Give again, word for word, every line in the entries below from the line with "Starting binder, 77" up to and including the line with "The predicted pose", and no other line.

######

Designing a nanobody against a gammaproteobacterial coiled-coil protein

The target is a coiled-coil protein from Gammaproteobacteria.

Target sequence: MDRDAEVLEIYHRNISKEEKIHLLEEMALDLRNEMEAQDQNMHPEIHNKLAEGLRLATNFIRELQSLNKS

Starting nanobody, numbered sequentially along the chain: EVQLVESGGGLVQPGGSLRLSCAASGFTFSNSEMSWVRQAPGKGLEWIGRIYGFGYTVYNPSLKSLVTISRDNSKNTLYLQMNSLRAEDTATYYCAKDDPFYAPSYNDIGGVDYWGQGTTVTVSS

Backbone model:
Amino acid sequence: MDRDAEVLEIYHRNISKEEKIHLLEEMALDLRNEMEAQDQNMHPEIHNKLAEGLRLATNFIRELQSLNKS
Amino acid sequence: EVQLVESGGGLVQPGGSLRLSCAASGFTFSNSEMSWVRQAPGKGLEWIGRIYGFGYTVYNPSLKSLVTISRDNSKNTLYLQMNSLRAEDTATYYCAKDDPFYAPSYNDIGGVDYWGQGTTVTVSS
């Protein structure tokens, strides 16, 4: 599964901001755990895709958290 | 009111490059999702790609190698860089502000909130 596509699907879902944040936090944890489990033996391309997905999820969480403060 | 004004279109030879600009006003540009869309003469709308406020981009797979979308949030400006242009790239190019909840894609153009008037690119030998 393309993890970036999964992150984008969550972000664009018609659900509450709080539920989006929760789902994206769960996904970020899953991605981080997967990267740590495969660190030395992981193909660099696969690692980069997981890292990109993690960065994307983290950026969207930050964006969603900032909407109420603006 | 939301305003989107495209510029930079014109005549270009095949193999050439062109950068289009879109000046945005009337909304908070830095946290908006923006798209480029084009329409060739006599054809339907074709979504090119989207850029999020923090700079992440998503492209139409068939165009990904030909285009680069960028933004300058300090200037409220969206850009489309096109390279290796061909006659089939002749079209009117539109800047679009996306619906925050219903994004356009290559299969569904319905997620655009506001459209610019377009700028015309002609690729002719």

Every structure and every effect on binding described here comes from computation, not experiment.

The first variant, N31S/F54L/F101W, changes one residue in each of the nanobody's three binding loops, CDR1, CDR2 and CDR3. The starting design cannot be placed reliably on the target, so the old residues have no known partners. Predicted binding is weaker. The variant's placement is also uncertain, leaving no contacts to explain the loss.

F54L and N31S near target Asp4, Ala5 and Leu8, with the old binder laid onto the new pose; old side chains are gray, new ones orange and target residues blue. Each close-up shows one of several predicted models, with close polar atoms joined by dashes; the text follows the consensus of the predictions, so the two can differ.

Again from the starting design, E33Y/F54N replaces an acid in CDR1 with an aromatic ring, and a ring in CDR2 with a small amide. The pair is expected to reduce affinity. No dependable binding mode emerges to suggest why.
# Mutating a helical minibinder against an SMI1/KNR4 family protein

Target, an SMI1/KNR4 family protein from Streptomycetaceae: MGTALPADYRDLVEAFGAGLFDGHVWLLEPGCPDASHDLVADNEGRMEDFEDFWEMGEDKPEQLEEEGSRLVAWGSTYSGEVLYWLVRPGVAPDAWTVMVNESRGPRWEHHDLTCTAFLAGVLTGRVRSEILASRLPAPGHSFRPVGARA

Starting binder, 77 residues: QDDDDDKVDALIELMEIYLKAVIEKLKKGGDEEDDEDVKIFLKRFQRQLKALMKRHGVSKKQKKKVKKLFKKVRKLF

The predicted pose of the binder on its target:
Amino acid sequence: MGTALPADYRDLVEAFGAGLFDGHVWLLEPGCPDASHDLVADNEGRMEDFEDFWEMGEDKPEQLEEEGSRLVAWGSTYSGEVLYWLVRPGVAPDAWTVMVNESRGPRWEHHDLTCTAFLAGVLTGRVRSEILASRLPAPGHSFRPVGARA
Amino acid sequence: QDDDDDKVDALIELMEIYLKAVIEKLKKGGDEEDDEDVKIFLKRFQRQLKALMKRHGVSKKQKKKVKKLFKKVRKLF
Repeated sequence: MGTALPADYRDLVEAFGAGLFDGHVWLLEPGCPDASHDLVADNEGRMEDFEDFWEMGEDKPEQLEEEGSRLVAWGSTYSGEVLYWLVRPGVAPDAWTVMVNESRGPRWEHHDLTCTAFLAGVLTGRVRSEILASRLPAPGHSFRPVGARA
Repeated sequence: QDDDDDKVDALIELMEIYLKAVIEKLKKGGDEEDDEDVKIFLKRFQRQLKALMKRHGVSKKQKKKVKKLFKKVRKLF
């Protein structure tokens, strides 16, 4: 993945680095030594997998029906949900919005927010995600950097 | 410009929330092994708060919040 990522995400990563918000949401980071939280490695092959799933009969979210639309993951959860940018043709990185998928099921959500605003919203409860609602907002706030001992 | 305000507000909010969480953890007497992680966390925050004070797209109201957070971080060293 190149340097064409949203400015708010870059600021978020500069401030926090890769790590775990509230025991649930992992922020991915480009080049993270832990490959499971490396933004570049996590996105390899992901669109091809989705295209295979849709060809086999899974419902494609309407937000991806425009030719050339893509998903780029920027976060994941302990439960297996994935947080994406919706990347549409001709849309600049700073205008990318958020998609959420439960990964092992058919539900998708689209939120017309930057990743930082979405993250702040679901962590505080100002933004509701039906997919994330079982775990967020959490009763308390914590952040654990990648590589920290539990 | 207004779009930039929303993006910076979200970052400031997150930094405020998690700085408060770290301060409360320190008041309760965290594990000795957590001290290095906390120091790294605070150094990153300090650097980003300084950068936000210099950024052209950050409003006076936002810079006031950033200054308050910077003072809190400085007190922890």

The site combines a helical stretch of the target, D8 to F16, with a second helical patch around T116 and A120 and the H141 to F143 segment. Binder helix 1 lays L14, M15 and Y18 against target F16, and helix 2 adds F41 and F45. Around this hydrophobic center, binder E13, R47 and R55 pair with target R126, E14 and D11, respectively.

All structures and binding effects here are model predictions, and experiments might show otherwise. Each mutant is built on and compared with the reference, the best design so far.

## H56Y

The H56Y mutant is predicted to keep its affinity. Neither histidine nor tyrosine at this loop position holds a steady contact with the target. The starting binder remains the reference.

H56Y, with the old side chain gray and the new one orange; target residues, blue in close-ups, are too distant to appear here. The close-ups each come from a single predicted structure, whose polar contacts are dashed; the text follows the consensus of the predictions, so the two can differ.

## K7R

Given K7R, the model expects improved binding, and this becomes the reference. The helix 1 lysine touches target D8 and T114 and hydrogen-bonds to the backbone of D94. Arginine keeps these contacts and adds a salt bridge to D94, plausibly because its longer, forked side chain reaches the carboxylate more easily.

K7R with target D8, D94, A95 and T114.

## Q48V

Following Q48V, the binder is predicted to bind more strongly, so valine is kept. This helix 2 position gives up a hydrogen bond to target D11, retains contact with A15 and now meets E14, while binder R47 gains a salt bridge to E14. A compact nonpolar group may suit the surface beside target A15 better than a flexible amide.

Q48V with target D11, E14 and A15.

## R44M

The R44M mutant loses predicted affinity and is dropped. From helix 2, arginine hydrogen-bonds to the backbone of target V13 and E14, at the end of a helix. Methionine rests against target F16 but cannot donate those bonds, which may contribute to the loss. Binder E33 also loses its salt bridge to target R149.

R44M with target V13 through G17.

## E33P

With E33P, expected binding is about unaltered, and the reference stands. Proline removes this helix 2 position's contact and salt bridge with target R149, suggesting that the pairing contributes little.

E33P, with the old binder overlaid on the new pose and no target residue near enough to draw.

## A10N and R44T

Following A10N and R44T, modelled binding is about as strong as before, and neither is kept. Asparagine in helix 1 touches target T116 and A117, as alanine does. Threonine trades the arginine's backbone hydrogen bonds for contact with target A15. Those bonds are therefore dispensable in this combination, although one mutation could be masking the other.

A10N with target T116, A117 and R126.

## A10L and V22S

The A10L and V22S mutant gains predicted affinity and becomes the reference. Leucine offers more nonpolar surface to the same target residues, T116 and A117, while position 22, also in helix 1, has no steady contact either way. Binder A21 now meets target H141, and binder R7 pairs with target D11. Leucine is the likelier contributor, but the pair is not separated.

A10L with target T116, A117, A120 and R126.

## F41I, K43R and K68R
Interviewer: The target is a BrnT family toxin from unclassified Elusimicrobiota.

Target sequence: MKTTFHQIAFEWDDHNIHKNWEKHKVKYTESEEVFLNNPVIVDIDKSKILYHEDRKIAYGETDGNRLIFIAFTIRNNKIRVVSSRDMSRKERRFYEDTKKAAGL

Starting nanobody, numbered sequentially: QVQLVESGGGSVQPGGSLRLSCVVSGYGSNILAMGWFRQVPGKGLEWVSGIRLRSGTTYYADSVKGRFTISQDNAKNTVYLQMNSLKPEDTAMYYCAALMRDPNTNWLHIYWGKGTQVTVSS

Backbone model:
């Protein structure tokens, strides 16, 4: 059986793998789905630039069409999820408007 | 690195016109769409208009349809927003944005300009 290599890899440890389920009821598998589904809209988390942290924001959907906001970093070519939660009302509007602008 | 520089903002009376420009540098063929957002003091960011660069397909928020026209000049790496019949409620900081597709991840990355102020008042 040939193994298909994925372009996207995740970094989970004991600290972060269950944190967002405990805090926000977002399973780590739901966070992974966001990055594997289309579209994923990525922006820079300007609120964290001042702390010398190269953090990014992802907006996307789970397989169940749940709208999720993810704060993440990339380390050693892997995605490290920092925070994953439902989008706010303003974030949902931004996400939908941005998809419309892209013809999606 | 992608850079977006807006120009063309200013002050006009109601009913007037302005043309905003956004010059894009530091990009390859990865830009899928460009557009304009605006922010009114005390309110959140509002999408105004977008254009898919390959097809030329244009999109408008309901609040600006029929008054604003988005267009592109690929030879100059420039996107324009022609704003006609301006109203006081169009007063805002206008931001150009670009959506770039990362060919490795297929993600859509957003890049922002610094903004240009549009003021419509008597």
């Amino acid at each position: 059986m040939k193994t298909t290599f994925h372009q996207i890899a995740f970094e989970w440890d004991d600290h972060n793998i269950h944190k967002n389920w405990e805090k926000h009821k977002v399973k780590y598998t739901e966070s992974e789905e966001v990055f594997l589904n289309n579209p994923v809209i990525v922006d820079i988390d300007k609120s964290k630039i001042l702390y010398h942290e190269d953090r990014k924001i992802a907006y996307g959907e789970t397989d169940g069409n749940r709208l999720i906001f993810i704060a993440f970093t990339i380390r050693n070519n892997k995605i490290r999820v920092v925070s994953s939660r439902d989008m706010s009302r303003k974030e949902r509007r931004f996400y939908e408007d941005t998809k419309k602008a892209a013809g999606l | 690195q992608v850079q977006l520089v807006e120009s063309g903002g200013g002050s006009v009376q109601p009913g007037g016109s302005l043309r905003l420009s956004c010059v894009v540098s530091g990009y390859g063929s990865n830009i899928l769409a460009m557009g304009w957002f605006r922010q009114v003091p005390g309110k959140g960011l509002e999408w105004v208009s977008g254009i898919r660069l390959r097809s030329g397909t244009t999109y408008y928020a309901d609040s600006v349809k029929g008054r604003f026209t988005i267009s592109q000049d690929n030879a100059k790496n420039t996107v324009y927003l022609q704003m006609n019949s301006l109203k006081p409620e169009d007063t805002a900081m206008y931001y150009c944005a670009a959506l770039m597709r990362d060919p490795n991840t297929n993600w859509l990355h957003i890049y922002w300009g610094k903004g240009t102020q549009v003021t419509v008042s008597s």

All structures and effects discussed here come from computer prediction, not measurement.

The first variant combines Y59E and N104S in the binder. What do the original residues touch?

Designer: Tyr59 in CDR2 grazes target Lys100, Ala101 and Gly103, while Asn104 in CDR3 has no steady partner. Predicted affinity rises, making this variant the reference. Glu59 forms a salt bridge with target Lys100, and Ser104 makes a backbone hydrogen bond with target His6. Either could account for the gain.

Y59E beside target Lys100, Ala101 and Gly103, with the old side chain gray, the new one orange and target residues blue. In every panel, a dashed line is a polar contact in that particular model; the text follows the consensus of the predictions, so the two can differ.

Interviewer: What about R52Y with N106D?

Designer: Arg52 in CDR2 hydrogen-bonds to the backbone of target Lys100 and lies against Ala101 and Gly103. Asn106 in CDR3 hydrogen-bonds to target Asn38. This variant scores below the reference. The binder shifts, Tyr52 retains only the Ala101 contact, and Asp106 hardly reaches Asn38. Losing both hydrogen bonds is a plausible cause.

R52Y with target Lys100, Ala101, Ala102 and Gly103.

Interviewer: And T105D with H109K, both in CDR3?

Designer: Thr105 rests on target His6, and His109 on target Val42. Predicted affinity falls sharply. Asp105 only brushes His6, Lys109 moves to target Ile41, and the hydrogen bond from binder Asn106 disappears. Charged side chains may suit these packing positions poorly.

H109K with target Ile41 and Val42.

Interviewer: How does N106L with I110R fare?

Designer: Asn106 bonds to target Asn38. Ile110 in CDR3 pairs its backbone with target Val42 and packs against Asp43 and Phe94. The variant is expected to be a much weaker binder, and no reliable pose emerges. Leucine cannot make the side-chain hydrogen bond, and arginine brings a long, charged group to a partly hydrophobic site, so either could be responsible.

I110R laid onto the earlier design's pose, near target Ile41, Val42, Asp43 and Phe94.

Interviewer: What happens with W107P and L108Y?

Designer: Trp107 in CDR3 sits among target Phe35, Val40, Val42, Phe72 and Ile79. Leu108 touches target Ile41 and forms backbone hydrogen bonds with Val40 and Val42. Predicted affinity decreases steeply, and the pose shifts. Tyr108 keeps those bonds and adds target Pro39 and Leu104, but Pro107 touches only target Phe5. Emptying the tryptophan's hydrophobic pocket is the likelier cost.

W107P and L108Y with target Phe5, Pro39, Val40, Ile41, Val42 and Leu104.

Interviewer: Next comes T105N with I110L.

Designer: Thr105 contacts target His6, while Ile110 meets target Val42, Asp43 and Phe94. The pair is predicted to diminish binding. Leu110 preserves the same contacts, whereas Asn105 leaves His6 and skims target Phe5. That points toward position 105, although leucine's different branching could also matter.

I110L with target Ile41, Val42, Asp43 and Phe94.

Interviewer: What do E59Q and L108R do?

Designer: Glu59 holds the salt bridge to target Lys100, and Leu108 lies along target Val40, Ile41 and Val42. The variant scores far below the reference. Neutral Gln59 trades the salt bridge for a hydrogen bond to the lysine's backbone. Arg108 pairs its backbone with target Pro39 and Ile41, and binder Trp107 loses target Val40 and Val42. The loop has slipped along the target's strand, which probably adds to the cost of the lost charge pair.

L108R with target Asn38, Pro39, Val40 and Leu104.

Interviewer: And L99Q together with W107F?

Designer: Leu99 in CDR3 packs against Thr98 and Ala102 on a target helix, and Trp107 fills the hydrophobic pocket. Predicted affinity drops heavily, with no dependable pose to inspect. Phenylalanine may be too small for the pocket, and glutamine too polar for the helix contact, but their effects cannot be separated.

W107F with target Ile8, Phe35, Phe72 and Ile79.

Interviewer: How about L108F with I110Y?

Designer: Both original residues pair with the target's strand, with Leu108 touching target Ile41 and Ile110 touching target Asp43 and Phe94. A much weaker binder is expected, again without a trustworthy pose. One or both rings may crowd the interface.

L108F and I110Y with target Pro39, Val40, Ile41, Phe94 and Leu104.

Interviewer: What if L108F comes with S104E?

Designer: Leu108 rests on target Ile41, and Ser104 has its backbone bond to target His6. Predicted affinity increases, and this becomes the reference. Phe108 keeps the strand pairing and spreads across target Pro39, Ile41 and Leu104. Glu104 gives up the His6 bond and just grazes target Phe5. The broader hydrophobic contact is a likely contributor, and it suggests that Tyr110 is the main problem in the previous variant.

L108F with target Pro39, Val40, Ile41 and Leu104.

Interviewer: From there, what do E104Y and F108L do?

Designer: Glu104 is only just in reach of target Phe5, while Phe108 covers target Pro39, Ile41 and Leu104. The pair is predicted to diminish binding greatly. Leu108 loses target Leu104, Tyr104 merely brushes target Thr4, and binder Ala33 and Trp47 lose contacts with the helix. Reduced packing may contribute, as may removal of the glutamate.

######

- _Exercise result_:
Starting binder, 77 residues: QDDDDDKVDALIELMEIYLKAVIEKLKKGGDEEDDEDVKIFLKRFQRQLKALMKRHGVSKKQKKKVKKLFKKVRKLF

The predicted pose of the binder on its target:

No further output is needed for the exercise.